Sarah could have sworn there were stars in Jareth's eyes. And when he laughed, she couldn't resist the urge to giggle along with him. She'd only heard him laugh scornfully at her and poor Hoggle, and his genuine laugh reminded her of birds flying in the sky and waves breaking against rocks; free, alleviated, like the release of a huge burden.
"Sarah, it matters not," he told her, after a considerable amount of burden-releasing. He grinned wolfishly at her confused stare. "As you may recall, I have reordered time, and I can do it again," he said resolutely.
That made her freeze. Of course. That way, she could have possibly the most interesting Christmas ever, and not worry about the chapter. Then again, it seemed too good to be true. She had grown increasingly astonished at the way they had gone through half an hour of conversation without pissing each other off, and she had almost believed that it was an (arguably cheerier, and excitable) impostor that had beat the Goblin King up, wrapped him up with duct tape, disposed of him, and taken his place, all in the five minutes that she was gone.
Well, until she accidentally dropped a cookie on the floor and earned a patronizing look from him. All Goblin King there.
But what's a good story without risks, she mused, remembering her old literature professor's words as she bit her lip. Twenty years of mundane everyday routines and work, work, work… She was critically in need of some fun.

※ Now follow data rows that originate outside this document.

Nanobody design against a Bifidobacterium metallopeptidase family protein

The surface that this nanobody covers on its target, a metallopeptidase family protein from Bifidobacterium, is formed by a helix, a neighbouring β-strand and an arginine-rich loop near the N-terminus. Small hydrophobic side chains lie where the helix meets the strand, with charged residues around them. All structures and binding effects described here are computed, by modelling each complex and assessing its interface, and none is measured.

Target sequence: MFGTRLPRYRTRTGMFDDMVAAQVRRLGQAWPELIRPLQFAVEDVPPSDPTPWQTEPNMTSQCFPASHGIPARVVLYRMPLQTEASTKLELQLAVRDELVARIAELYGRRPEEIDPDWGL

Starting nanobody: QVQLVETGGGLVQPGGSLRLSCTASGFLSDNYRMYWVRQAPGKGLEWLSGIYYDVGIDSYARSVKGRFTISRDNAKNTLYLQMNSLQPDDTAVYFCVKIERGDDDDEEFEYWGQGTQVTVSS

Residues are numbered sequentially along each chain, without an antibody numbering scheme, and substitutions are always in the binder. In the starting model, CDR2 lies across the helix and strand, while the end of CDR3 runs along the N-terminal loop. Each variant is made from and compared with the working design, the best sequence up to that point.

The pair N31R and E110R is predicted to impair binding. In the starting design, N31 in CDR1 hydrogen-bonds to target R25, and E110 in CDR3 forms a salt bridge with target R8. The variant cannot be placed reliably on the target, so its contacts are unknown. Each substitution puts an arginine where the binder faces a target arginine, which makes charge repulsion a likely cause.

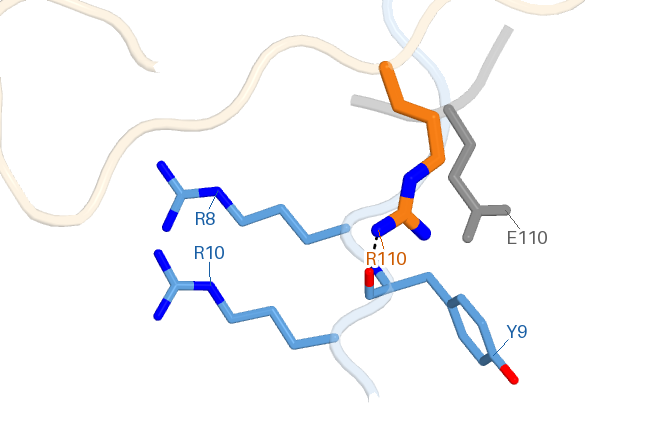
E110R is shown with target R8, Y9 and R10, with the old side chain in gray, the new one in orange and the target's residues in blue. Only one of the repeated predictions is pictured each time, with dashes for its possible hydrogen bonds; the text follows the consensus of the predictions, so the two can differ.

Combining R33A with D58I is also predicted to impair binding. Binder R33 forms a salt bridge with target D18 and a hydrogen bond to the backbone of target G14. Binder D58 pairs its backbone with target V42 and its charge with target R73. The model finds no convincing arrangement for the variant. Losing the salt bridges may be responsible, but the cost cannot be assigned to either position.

Her scepticism was interrupted.
"Worry not, Sarah. Seeing as your last visit there involved bashing up my army, turning my own subjects against me, and causing large scale destruction in my kingdom," He narrowed his eyes. "Which I should have asked you to repair, by the way, do you know how difficult it is to restore an entire city ravaged by boulders?"
Sarah rolled her eyes, and despite her better judgement, chuckled at his obvious dismay.

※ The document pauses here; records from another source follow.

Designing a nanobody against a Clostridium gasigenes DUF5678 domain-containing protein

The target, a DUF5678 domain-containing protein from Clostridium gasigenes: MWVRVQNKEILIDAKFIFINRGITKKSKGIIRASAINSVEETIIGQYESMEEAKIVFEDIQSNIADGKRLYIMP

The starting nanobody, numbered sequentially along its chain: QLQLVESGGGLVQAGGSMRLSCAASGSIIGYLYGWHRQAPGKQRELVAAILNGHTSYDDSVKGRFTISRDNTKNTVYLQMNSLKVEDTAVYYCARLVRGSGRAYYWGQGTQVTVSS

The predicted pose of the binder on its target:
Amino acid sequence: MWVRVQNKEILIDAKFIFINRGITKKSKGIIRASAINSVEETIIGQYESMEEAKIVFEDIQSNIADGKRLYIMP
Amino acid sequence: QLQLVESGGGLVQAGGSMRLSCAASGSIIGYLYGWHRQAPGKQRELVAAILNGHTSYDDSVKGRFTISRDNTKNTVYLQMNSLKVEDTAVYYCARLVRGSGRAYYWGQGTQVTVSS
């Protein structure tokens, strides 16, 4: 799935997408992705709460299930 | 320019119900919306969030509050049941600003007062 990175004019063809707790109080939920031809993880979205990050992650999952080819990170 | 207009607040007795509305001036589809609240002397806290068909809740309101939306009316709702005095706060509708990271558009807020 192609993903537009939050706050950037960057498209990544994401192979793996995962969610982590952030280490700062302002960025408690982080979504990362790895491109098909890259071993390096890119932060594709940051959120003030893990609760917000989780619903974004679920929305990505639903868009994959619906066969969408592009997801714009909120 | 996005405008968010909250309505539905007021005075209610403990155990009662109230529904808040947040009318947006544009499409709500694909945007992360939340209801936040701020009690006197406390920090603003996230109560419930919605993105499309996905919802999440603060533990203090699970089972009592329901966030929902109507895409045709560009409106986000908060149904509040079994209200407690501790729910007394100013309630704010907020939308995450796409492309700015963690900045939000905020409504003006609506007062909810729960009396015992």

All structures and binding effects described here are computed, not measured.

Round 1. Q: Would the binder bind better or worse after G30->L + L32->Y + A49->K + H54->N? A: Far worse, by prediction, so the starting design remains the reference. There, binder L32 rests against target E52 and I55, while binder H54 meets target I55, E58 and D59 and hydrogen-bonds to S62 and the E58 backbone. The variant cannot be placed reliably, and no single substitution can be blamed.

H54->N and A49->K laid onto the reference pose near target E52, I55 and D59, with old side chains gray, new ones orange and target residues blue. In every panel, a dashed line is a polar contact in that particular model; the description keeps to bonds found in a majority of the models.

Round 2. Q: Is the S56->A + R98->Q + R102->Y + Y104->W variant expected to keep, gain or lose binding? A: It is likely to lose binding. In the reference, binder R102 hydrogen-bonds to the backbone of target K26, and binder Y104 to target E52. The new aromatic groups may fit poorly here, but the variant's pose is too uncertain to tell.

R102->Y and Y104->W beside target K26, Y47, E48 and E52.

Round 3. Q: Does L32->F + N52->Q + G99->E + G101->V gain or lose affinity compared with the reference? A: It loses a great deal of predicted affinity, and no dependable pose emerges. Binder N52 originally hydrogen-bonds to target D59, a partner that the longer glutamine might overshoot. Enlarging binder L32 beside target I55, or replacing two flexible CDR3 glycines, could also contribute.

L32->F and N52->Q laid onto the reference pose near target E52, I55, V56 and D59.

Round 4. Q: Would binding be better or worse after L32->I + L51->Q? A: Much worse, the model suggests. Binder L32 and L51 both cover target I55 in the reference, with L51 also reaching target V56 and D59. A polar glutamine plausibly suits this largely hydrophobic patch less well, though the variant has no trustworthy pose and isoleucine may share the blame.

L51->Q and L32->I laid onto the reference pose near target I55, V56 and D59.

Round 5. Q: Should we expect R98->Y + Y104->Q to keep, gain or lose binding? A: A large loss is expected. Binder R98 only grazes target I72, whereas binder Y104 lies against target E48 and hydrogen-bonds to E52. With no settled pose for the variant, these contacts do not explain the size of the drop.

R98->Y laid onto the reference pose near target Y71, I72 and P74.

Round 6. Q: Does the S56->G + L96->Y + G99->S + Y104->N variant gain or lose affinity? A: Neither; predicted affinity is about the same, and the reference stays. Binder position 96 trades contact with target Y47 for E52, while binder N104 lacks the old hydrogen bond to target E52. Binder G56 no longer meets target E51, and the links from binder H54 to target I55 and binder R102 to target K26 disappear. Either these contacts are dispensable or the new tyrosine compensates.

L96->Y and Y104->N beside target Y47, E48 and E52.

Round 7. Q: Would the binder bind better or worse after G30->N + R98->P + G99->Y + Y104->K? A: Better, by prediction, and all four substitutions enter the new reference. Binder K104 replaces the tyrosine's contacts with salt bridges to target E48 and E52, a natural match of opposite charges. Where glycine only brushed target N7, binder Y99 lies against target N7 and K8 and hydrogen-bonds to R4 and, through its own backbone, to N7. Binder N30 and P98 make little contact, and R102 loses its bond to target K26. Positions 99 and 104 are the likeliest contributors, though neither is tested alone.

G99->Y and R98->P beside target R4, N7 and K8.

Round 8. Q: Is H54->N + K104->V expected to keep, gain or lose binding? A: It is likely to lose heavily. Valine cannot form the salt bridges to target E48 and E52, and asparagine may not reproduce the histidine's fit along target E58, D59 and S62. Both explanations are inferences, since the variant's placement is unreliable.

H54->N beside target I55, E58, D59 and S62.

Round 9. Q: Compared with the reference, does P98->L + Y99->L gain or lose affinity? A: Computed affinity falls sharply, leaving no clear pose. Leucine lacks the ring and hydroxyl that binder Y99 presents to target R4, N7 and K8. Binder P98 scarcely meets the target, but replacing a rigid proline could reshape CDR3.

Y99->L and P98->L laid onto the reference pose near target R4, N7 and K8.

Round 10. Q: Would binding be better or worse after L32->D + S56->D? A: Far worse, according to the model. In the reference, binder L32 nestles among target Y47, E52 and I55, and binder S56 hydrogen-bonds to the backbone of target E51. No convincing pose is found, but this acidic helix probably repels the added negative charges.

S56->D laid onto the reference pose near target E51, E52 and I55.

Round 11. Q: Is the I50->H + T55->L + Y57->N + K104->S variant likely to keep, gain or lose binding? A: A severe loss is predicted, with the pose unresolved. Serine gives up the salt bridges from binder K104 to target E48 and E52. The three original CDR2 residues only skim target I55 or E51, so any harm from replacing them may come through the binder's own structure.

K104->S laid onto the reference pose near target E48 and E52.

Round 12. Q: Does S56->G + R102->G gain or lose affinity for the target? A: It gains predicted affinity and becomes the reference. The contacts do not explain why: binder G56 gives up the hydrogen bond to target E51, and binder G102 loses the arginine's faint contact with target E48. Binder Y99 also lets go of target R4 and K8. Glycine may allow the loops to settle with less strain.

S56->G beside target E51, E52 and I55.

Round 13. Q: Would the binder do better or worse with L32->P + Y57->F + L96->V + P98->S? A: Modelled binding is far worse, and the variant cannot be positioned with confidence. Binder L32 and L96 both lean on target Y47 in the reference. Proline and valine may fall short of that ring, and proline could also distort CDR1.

"I'm sure you'll be able to survive," he finished, tutting at her. She seemed rather proud of herself -as she should be, he begrudgingly admitted. She had taken on his previously unsolvable labyrinth and pretty much danced through it, making friends along the way, and stomped all over his ego within thirteen – no, ten – hours.

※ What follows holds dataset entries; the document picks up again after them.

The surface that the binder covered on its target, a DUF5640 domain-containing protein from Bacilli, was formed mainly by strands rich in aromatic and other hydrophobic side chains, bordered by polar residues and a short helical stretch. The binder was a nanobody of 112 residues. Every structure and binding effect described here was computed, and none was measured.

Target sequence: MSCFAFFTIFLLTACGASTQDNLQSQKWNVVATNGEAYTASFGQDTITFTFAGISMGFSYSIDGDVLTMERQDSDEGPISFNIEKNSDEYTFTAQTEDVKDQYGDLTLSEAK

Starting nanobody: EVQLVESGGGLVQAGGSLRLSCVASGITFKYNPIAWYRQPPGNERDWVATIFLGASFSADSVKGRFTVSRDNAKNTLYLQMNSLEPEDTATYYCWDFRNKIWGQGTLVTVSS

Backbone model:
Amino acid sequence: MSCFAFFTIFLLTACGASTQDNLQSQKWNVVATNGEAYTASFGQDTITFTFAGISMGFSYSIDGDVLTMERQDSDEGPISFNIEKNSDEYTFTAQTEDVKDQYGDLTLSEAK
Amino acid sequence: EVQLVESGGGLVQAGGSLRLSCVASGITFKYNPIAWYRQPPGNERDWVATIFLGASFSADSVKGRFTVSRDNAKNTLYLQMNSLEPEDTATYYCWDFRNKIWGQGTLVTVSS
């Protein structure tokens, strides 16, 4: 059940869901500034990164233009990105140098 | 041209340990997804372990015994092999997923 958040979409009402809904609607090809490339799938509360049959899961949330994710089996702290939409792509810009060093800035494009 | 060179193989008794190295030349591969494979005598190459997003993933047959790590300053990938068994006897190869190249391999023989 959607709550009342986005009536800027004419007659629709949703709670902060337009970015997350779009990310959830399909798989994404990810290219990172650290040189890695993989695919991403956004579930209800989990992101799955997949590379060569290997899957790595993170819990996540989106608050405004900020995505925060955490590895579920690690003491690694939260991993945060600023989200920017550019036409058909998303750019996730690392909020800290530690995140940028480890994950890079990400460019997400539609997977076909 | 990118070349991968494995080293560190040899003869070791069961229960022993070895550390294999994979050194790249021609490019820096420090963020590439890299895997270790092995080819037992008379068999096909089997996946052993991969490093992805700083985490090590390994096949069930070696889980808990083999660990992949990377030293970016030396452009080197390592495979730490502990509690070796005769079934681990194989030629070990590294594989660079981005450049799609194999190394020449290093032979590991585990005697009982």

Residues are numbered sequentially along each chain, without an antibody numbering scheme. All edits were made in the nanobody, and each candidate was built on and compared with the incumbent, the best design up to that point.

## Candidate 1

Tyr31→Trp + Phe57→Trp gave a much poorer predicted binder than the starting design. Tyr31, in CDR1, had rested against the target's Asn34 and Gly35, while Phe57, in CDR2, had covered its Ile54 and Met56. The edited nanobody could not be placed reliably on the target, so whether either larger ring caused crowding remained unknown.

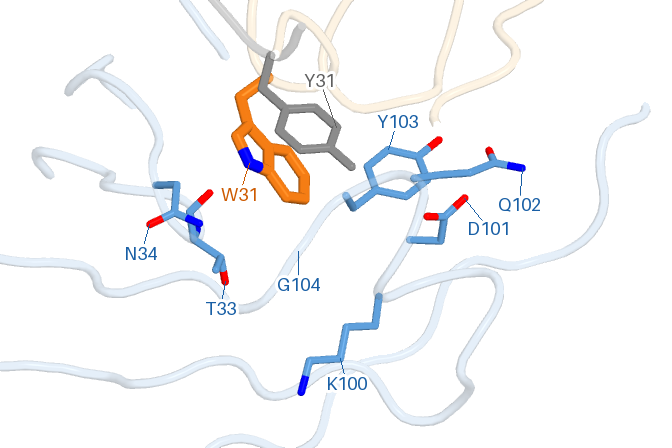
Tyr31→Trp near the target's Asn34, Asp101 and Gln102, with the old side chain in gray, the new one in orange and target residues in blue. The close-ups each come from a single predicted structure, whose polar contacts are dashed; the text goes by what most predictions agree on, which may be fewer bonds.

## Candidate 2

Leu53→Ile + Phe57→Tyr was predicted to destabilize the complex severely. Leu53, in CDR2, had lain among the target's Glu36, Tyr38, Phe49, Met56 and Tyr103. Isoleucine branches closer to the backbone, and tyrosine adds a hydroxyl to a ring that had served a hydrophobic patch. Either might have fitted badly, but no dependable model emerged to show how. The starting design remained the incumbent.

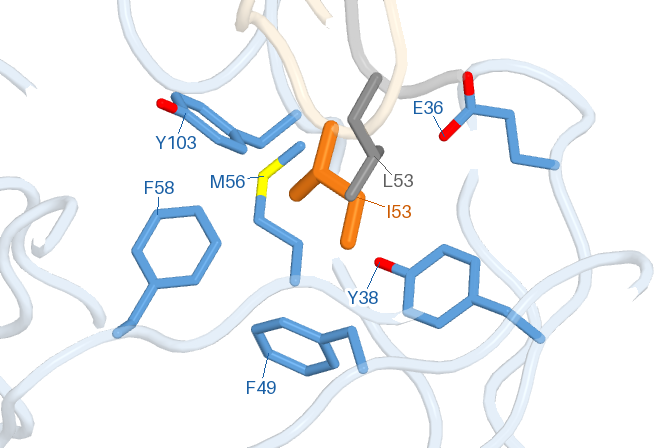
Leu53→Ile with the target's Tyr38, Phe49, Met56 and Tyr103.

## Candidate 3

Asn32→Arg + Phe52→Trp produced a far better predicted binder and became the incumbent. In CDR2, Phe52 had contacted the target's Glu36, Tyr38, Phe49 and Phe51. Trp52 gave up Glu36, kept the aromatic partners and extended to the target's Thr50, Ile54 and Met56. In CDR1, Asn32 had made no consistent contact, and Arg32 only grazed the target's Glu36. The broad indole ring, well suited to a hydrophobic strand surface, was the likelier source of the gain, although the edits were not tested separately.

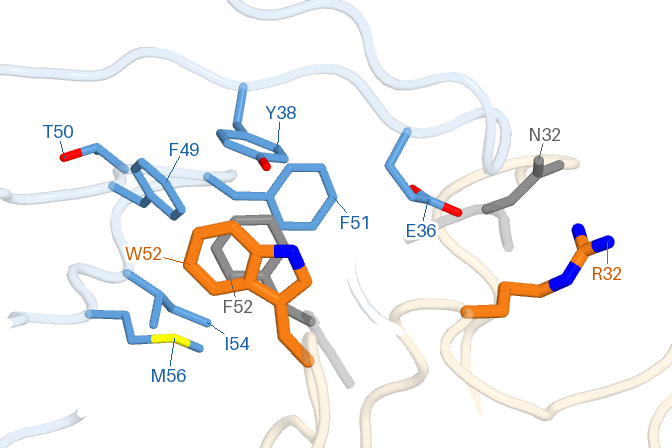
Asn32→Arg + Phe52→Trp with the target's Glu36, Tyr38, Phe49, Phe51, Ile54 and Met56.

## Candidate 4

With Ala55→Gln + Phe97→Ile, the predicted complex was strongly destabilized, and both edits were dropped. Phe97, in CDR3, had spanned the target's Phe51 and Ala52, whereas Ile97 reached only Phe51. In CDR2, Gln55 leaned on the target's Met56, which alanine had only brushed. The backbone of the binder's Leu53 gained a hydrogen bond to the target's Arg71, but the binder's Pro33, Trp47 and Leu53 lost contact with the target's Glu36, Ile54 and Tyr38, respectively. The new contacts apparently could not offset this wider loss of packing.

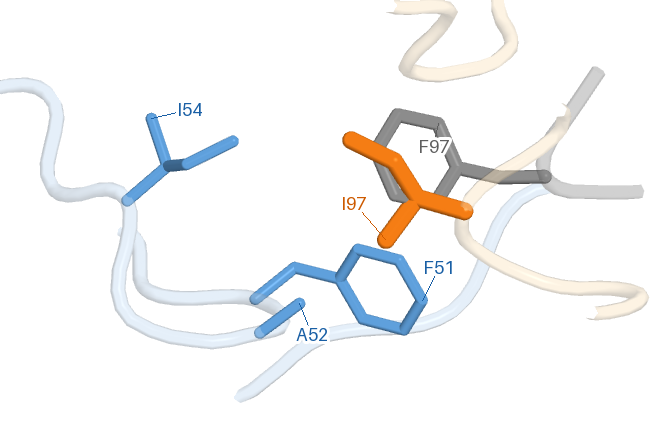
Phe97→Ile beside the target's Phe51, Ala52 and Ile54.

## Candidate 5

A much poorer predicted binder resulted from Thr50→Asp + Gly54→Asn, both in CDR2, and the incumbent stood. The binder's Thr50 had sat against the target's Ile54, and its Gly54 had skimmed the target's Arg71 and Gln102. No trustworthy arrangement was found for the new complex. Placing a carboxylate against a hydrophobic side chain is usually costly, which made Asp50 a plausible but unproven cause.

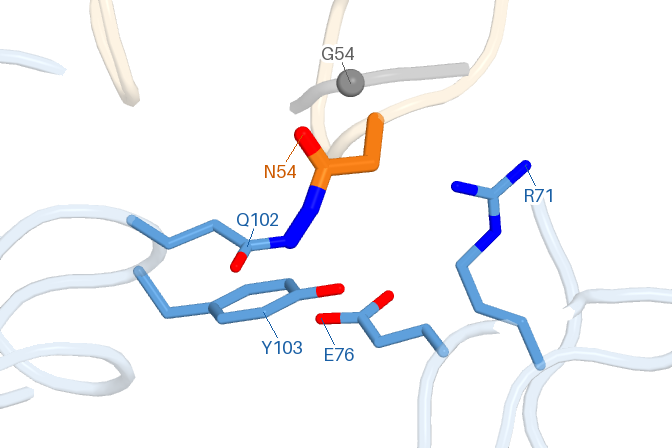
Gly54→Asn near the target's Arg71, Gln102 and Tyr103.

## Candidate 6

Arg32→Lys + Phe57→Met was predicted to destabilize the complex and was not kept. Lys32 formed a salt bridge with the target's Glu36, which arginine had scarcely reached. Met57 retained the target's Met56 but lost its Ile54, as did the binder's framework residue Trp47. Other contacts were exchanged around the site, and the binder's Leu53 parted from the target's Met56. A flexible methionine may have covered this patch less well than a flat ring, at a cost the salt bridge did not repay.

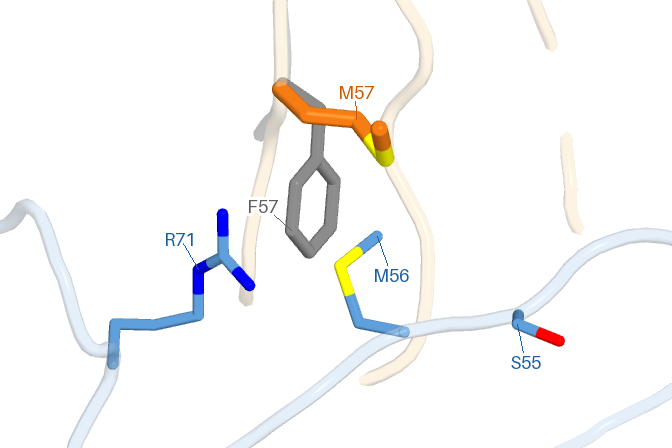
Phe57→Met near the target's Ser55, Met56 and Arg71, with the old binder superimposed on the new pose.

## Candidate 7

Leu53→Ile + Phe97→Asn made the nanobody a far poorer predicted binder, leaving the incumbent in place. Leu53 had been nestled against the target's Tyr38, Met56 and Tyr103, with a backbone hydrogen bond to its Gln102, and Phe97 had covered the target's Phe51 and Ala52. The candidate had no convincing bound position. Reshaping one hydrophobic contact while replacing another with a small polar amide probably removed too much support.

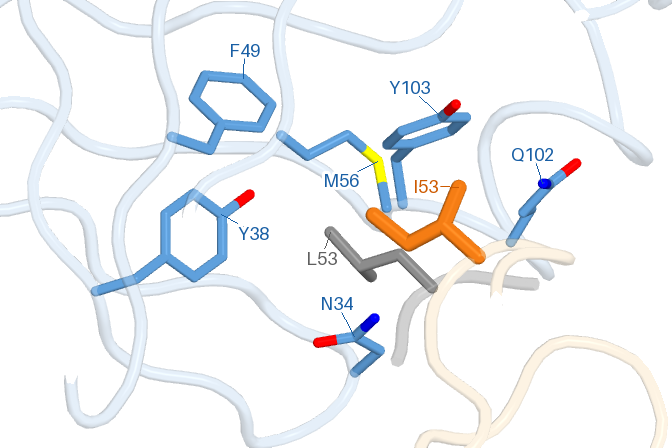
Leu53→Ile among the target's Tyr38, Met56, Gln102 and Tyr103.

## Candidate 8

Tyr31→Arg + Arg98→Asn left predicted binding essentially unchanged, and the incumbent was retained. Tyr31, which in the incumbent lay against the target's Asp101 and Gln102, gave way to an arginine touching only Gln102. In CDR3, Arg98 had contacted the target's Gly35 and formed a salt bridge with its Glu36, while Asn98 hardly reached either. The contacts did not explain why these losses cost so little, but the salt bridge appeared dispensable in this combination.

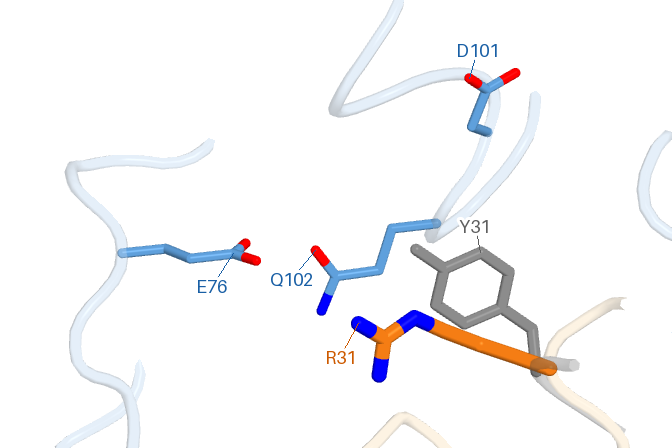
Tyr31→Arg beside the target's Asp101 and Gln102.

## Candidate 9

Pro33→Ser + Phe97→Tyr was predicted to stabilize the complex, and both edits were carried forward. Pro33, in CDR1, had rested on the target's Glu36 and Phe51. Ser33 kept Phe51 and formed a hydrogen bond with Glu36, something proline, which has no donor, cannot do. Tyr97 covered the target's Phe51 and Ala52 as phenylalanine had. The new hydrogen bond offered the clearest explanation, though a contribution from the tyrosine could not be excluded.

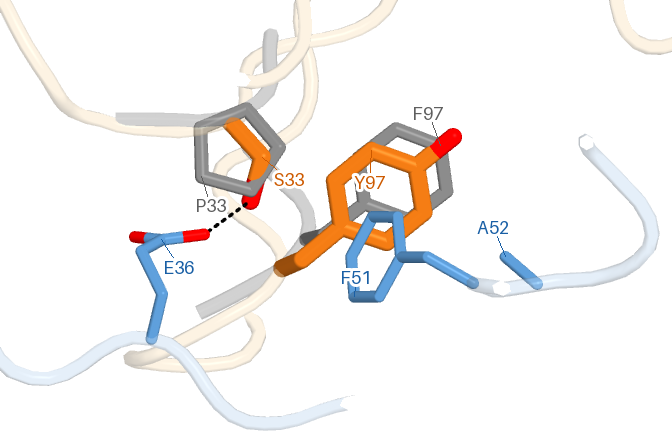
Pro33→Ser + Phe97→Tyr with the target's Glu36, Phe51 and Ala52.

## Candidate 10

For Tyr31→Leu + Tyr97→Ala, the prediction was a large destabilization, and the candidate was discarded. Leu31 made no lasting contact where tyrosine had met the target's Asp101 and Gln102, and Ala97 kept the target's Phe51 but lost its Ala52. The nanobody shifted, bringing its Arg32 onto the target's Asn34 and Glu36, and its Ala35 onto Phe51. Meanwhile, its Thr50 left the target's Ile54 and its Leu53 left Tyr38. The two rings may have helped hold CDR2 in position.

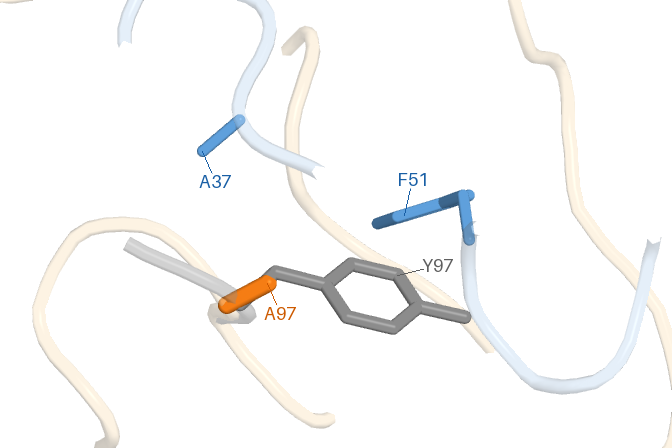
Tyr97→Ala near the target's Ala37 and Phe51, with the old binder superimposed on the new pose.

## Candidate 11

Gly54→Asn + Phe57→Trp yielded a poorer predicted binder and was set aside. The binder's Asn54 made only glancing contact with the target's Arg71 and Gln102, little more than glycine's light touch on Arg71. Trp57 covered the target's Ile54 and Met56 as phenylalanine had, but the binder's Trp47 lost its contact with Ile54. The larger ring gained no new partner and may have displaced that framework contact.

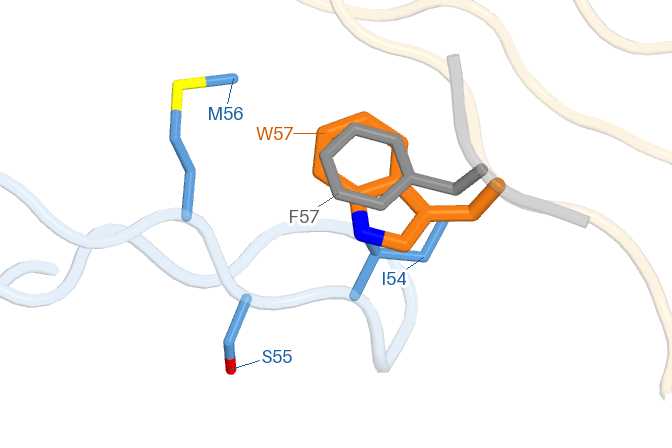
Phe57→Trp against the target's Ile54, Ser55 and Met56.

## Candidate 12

I suppose that is true, Sarah thought, and when he put it like that, she felt a surge of undisputable power. Her mind supplied images of her arsenal of kitchen tools that had the potential to inflict some serious harm on all who crossed her path. Test me, she imagined herself saying, and it will be head-bashing time. She was infinitely comforted by that.
It would be good to see her old friends, too, after being wrongfully denied of her contact rights.
She looked at Jareth, and then looked at her computer screen.
"I'll get packed," she told him. She almost missed his not-so-secretive smug grin of triumph.
Oh yeah, first thing in the bag is an iron saucepan.